China digital currency: could Beijing’s advanced e-yuan replace smaller Asian currencies?
- Financial authorities are weighing threats to monetary sovereignty as the race to launch a central bank digital currency (CBDC) heats up
- The Bank of International Settlement says there is potential for a major CBDC, like the digital yuan, to replace smaller currencies

Central banks around the world are developing sovereign digital currencies to improve international payments, but one concern that has emerged is that a foreign digital currency could displace a domestic one, especially in smaller Asian nations with less effective financial systems, analysts said.
There is potential for a major central bank digital currency (CBDC) to make inroads into daily transactions, causing harmful spillover effects in the domestic financial market and challenging monetary sovereignty, according to a report released on Wednesday by the Bank of International Settlement (BIS) Innovation Hub.
In a so-called multi-central bank digital currency bridge project, the BIS and central banks from China, Hong Kong, Thailand, the United Arab Emirates are tackling regulatory complexities and transparency issues related to cross-border payments.

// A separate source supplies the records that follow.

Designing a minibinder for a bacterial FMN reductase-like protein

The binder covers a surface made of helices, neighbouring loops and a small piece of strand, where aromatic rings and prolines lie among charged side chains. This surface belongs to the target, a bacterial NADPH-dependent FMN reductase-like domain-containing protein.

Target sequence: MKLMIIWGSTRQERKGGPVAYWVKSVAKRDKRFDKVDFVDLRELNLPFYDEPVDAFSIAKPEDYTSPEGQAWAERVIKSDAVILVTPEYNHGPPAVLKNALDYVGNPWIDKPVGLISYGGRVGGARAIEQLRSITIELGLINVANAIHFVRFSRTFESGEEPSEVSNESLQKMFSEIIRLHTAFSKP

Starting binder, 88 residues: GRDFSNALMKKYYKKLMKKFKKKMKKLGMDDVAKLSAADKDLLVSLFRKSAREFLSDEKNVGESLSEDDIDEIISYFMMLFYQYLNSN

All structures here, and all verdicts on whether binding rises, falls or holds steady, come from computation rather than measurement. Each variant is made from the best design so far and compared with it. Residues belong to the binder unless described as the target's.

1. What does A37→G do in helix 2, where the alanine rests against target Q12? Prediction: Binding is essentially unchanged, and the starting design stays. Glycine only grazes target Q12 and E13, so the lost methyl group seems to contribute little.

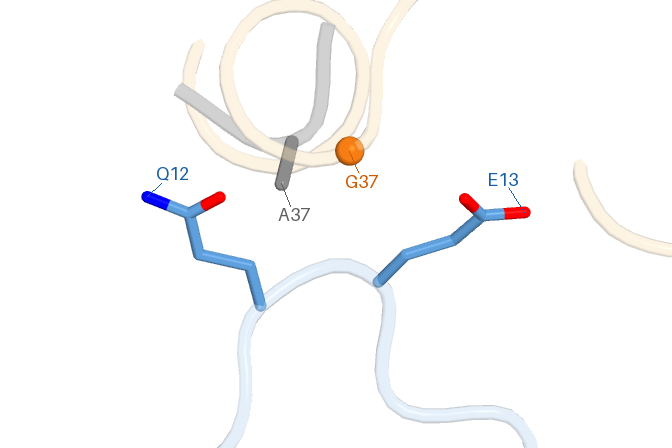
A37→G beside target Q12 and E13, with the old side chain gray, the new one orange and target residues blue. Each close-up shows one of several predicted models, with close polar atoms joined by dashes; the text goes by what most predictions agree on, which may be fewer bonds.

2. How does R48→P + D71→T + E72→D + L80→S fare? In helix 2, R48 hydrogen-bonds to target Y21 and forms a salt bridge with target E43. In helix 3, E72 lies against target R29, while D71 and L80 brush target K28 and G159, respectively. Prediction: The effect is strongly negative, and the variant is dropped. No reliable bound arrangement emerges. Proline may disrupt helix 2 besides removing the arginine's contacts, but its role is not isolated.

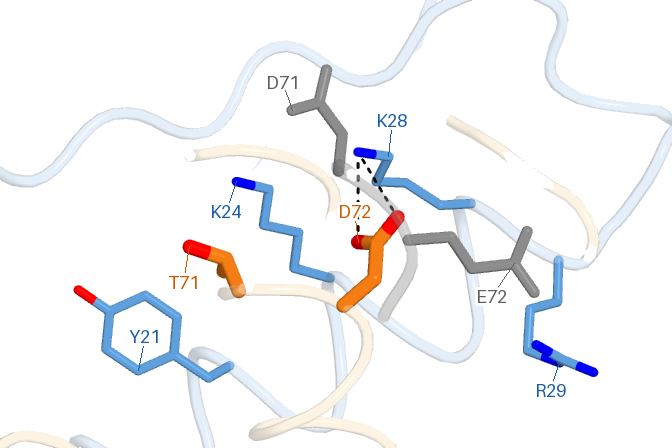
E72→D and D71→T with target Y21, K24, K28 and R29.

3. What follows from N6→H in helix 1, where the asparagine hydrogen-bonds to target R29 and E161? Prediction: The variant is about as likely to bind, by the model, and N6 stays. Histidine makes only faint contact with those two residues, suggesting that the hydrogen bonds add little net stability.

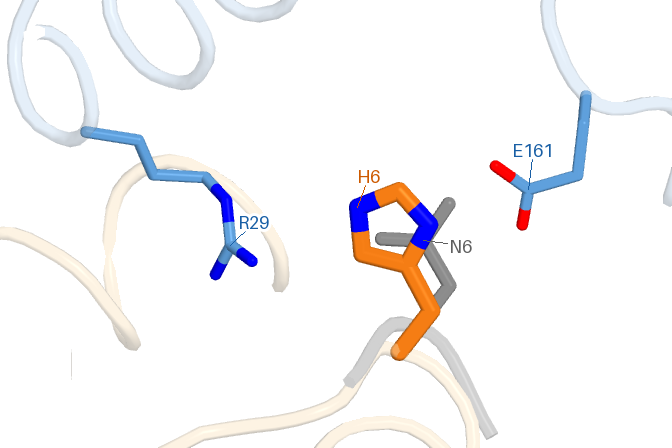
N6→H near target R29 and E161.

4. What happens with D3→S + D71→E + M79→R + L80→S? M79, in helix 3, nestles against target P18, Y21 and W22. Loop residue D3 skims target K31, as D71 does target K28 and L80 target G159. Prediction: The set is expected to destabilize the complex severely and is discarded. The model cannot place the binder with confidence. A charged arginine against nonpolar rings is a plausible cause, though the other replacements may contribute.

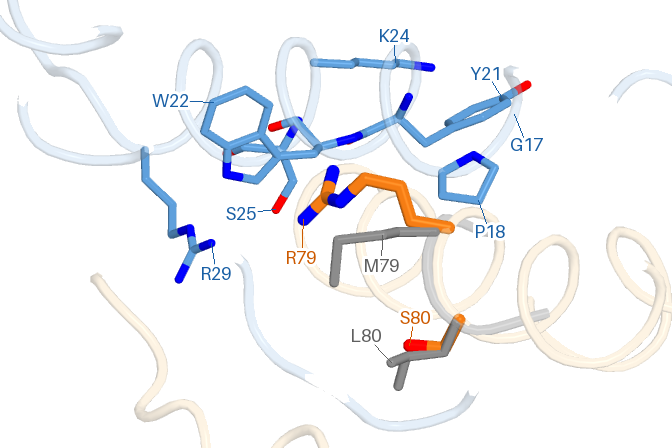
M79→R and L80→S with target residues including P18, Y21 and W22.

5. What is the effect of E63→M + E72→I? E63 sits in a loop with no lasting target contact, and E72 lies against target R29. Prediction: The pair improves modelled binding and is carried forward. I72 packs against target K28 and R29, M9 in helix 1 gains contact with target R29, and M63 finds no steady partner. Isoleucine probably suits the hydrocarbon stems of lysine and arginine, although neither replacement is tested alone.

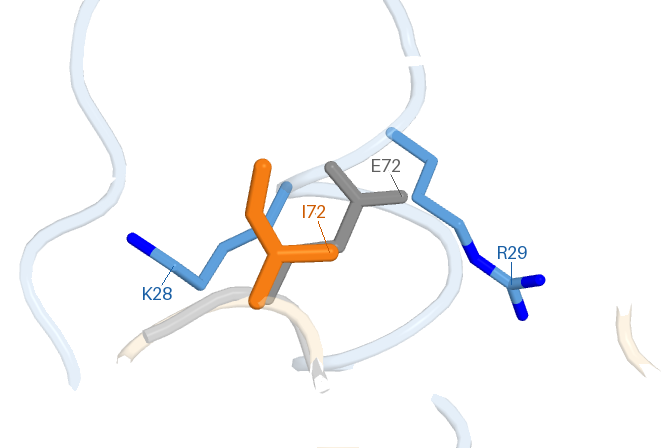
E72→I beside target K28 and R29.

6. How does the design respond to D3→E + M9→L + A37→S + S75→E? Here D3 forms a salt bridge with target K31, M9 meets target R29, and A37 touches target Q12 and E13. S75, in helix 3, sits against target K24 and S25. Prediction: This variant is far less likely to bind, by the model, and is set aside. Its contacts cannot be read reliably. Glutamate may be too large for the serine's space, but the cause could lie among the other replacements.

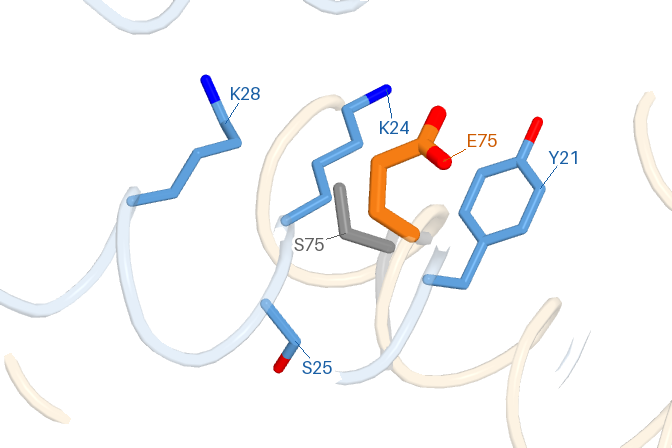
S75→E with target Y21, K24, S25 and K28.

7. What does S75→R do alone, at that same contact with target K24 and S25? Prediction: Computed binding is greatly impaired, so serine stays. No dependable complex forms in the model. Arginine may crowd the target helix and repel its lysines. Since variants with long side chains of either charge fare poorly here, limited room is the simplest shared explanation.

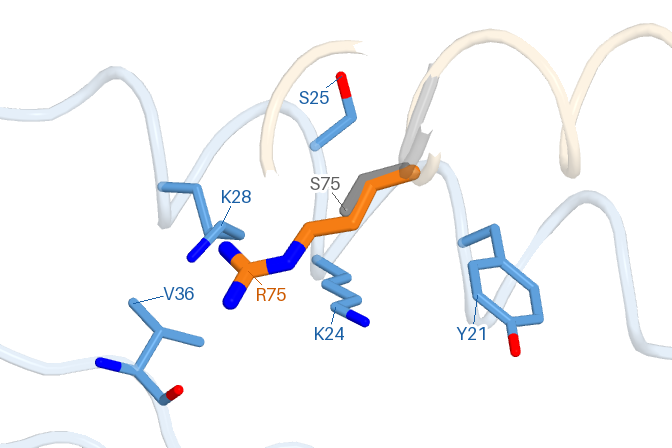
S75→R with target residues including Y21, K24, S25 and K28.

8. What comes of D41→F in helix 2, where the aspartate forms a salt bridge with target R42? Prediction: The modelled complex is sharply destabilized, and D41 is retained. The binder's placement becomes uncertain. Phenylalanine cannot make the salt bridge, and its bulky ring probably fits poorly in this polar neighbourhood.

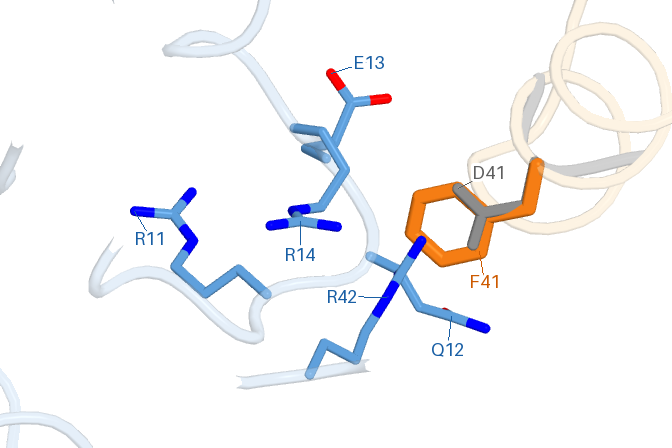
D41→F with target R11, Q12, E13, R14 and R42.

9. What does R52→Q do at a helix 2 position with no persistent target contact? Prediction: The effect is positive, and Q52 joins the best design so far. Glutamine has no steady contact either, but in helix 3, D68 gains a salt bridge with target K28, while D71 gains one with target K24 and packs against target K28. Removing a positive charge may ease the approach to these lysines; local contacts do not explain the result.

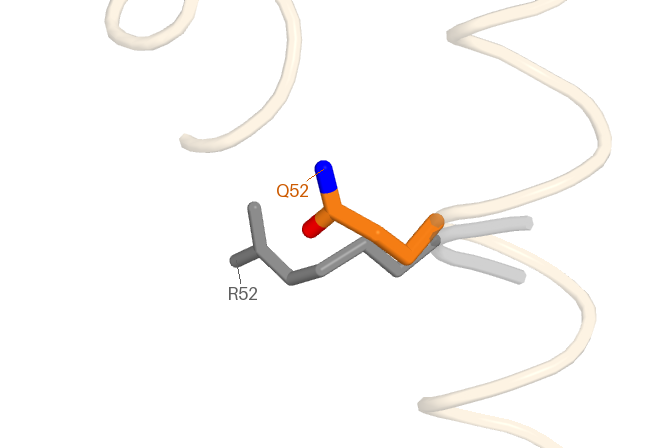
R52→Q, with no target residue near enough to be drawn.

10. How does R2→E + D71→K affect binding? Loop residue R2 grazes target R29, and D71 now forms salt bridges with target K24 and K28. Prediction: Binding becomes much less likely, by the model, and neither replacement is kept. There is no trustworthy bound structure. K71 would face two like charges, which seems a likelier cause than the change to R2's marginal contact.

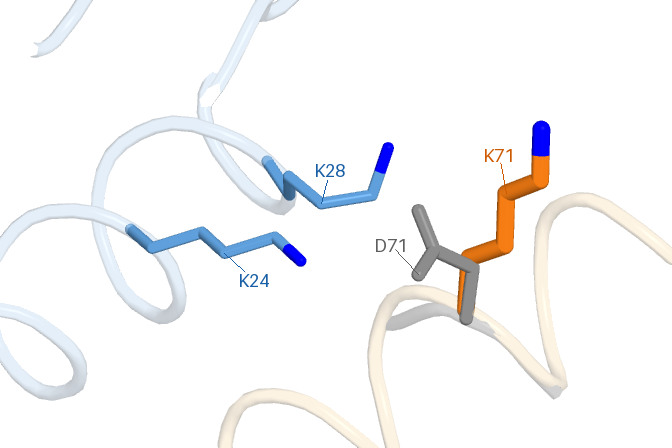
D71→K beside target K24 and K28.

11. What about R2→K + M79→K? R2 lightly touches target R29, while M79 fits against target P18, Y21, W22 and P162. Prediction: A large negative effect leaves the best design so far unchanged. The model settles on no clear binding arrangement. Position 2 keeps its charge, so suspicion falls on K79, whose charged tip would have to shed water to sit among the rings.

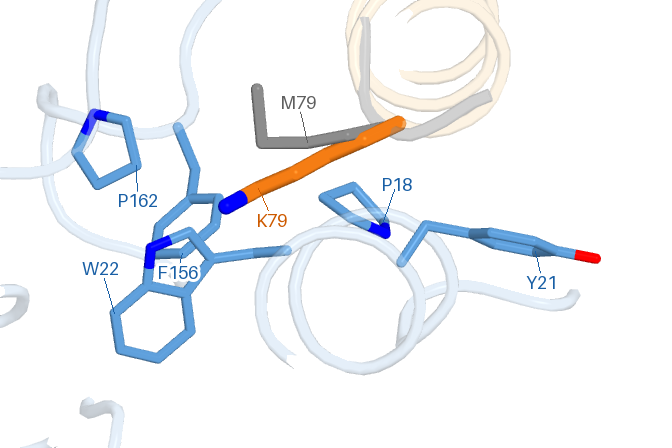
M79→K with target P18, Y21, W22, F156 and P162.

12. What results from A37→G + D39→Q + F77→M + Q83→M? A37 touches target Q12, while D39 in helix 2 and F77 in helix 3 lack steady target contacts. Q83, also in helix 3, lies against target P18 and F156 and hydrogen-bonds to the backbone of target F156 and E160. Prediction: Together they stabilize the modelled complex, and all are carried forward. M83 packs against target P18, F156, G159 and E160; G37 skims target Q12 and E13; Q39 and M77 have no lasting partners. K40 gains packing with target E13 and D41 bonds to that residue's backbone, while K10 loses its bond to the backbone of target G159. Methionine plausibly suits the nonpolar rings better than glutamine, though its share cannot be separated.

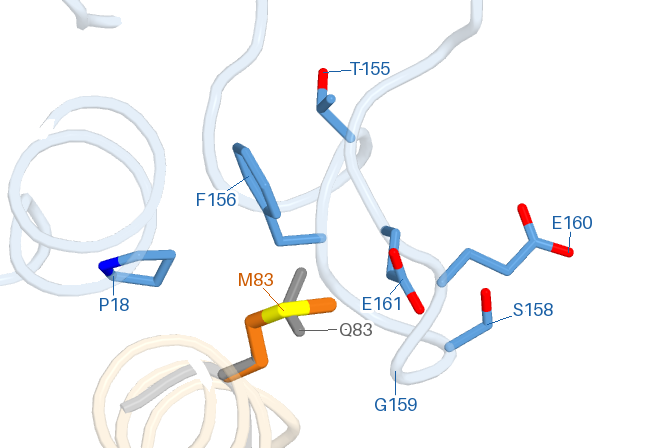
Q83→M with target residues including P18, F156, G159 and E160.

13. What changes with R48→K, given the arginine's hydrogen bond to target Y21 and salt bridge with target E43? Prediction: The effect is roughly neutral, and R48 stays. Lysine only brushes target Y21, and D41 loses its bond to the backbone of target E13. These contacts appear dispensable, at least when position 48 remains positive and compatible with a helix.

“At the heart of the discussion on the international dimension is whether CBDCs will infringe upon a country’s sovereignty,” said Benoît Cœuré, head of the BIS Innovation Hub. “We don’t want CBDCs to be caught in the crosshairs of a technology war.”
The Asean Financial Innovation Network – founded by the Monetary Authority of Singapore, the International Finance Corporation and the Asean Bankers Association – also said last week it is set to launch a digital currency sandbox to enable banks and fintech companies to test CBDC applications for multicurrency payment systems.
When China’s digital currency is fully-operational and other countries have their own, foreign currency exchanges are expected to be much faster and more efficient than bank wires.